In my, All Things Heather, ask ridiculous questions series, you get insight into my life and thoughts and I’m sure you walk away shaking your head, wishing you never wasted your time tuning in to The Chronicles.
Like today. Today we’re going to answer a very important question about what type of mermaid/merman would you like to do The Good Sex with. Here’s the question I was asked last week:
If you were about to have sex with a mermaid, would you prefer human head, tits and a big fishy tail, or human legs and lady garden, with a big fishy head and gills? (you can make this a manmaid if you like).
Well, there are a few things to consider here. Let’s go over my initial thoughts, in order.
1. I like the phrase lady garden. I’m using it from here on out. Examples, “Can’t go out tonight. Weeding my lady garden.” Or, “Welcome to my lady garden, enjoy the fruit.” Or, “Calm your lady garden down and have a drink,” which just means stop acting like a vagina.
2. If I choose the human legs/fish head option, does that mean I get only a limited amount of time on land for the Sexy Time because of the gills or if I don’t want to have a time limit, I just need to be near water somewhere so if said fish head gets close to death, we can just dunk his or her head and reset the length of Sexy Time? I think historically, I’ve never been great in the water, or maybe just hot tubs, so fish gills seems problematic to me.
3. What do mermen look like? Or are they menmaids? And do they always have long hair?

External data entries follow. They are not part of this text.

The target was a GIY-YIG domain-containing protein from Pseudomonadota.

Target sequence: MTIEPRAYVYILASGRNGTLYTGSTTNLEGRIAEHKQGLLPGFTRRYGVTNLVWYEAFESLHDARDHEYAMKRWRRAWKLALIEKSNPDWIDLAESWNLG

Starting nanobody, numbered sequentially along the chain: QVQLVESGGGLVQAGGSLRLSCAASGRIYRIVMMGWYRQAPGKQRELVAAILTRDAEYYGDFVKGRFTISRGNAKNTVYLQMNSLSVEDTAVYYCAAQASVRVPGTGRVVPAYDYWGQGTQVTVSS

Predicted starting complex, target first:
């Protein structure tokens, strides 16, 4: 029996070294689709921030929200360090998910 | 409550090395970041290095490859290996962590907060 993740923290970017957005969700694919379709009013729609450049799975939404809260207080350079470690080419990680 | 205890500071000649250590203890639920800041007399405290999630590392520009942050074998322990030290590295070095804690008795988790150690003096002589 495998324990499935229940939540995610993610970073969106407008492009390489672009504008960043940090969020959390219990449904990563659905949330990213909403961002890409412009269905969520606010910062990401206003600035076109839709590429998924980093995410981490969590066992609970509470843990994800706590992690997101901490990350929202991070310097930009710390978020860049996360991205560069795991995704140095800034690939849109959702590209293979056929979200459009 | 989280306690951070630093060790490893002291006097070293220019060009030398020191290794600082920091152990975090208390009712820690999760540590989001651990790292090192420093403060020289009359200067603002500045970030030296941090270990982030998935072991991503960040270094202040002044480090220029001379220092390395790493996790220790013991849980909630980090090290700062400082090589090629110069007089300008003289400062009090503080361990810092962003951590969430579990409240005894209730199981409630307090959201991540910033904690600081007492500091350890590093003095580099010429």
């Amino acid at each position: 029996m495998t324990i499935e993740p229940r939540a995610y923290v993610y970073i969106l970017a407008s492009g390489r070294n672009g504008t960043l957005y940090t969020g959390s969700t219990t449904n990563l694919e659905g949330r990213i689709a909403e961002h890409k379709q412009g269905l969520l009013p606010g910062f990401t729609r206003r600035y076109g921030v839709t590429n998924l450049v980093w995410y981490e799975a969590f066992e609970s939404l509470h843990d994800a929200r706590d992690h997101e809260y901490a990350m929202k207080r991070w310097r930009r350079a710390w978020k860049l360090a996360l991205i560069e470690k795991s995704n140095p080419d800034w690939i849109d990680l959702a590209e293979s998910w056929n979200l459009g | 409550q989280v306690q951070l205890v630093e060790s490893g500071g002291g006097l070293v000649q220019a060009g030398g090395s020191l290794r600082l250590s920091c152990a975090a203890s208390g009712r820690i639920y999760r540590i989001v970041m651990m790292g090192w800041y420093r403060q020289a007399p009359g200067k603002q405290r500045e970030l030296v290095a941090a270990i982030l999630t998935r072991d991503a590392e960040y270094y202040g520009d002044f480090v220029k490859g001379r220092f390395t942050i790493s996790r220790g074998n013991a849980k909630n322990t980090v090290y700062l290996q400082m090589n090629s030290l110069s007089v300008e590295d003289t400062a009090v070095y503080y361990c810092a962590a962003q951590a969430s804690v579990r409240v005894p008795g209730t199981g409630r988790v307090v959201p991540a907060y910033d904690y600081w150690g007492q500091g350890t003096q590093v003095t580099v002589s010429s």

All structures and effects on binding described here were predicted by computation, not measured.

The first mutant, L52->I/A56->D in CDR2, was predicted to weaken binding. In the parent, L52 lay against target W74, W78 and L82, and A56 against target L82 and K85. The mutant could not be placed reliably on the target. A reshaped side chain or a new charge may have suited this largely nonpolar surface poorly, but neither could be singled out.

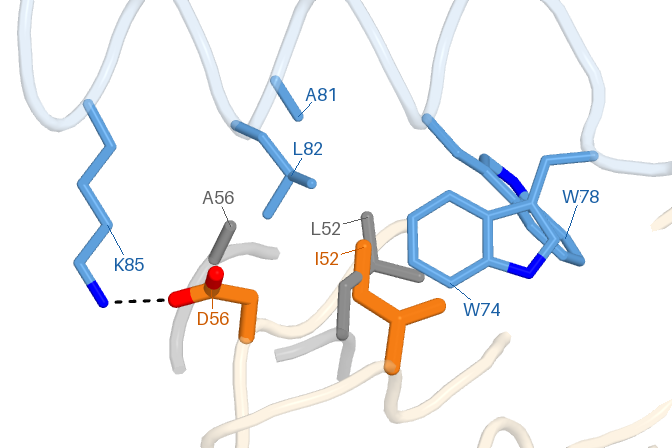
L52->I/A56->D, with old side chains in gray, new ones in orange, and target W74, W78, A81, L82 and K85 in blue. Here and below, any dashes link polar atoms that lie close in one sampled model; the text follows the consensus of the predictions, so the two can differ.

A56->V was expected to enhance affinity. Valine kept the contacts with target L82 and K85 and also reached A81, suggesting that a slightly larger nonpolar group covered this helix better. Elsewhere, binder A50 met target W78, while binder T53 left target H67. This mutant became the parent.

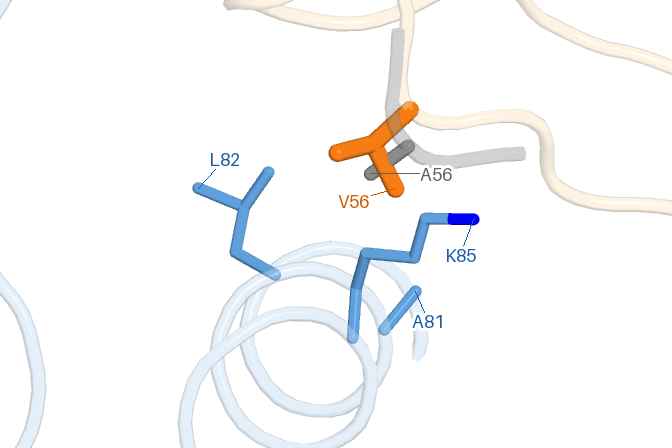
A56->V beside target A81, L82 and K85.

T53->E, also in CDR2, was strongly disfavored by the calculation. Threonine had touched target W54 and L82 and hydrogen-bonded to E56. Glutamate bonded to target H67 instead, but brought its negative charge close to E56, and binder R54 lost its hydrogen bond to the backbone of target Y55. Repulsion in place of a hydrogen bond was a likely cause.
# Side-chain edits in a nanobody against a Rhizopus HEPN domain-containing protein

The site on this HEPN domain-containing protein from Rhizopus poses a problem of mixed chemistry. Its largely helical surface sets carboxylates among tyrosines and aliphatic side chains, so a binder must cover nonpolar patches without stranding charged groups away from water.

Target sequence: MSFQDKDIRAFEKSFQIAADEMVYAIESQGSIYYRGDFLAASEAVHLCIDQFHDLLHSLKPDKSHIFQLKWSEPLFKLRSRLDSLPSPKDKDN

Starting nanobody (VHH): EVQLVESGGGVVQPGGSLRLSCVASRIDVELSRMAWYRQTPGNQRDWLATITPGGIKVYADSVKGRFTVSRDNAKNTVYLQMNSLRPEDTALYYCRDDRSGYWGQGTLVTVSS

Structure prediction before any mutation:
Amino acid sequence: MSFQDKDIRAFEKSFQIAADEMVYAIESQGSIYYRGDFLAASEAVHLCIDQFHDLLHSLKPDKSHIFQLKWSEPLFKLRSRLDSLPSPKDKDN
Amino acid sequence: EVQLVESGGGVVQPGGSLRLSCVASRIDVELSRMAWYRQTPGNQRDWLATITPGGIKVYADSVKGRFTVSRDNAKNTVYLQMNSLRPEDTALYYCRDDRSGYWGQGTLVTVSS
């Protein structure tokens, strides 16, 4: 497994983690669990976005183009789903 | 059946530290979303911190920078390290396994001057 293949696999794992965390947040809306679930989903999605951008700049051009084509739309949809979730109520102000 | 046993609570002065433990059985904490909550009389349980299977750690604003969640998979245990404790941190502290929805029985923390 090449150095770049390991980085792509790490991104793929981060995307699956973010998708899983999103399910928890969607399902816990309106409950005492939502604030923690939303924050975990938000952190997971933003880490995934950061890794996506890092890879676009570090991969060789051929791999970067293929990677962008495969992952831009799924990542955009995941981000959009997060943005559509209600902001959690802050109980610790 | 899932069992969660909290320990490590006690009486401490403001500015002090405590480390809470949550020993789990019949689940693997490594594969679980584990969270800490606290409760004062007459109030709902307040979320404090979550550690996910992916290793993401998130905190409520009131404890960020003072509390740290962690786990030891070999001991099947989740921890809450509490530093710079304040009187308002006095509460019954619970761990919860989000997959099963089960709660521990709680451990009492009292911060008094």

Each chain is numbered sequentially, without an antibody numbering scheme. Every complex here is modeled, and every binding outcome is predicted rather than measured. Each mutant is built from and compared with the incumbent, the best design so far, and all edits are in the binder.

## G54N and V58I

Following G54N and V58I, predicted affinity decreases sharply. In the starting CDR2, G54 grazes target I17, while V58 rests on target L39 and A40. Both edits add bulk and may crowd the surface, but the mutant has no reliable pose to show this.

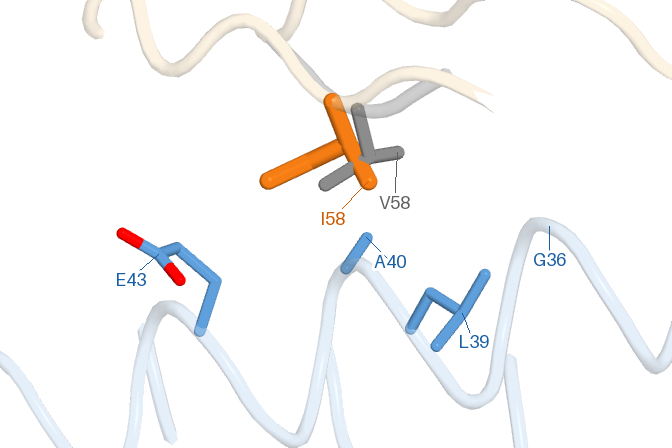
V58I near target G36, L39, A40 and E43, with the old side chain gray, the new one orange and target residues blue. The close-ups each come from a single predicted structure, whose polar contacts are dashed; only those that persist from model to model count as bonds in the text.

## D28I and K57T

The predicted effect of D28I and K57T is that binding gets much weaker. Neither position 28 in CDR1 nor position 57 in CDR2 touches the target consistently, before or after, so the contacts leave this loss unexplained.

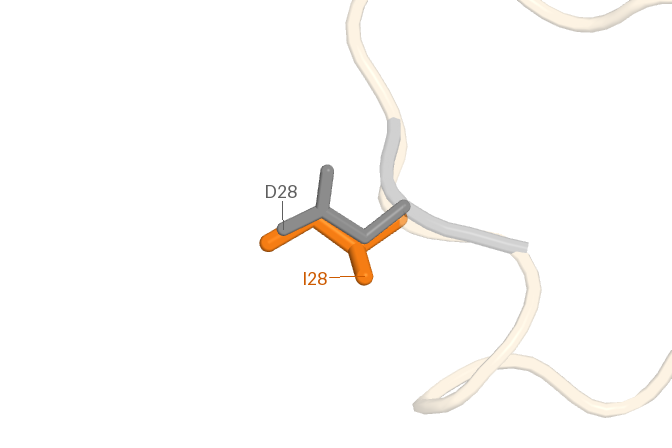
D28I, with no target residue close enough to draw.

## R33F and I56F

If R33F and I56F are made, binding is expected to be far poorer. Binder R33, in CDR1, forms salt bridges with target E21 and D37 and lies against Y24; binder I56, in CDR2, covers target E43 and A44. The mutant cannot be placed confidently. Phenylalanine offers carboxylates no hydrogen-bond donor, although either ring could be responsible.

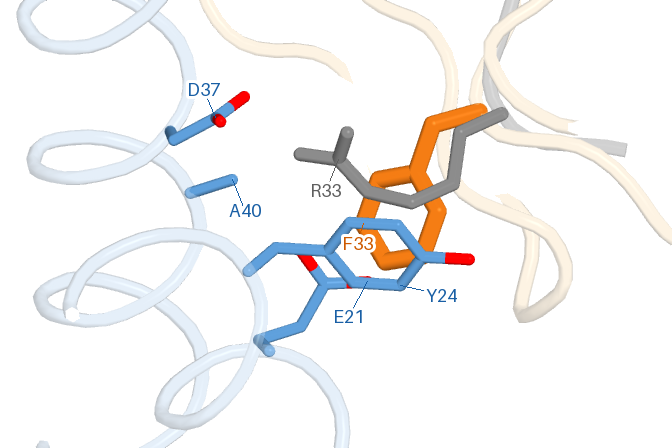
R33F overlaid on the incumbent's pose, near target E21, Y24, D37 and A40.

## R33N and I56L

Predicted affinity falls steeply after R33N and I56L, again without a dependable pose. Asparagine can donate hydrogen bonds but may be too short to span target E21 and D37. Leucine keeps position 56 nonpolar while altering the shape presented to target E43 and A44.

4. I don’t really like the smell of fish whether it’s coming out of a fish head or a mermaid lady garden tail so I’m on the fence about this whole thing.
5. I’m afraid of snakes and that mer-tail looks suspect. Also, I don’t like touching fish, which I suppose is a more relevant complaint since snakes have nothing to do with this post.
6. Have you ever seen a mermaid with a butch haircut? Neither have I. Therefore, no mermaids are probably lesbians (c’mon, don’t start with this, lesbians have long hair too, stuff) and therefore I shouldn’t be considering sex with anything but a merman.
7. I’m not sure how the mer-tail works really. I prefer someone who has a solid grasp of using their legs, though a strong swimmer should mean great stamina and broad shoulders. Scratch that, though. I like legs. I’ve never been a huge fan of tails on anything. Except the Halloween my sister went as a cat, which is a whole other story.
8. Why are there so many shows about vampires and werewolves and none about life under the sea? Is it not as sexy, or is it the chance the entire crew would die drowning while filming? This is something I will probably research.
9. If you do choose the tail option, where are the goodies, exactly? Is the tail like a curtain and it can be pulled back somewhere? How do you get in there? I don’t need extra work, thanks.
10. Can’t I just be the mermaid? That seems like a reasonable end to this thought process.
After all that random evaluating, I’ve decided that I don’t think I want to sleep with a mer-anything, but it’s really comforting to know that I have a strong opinion on the subject.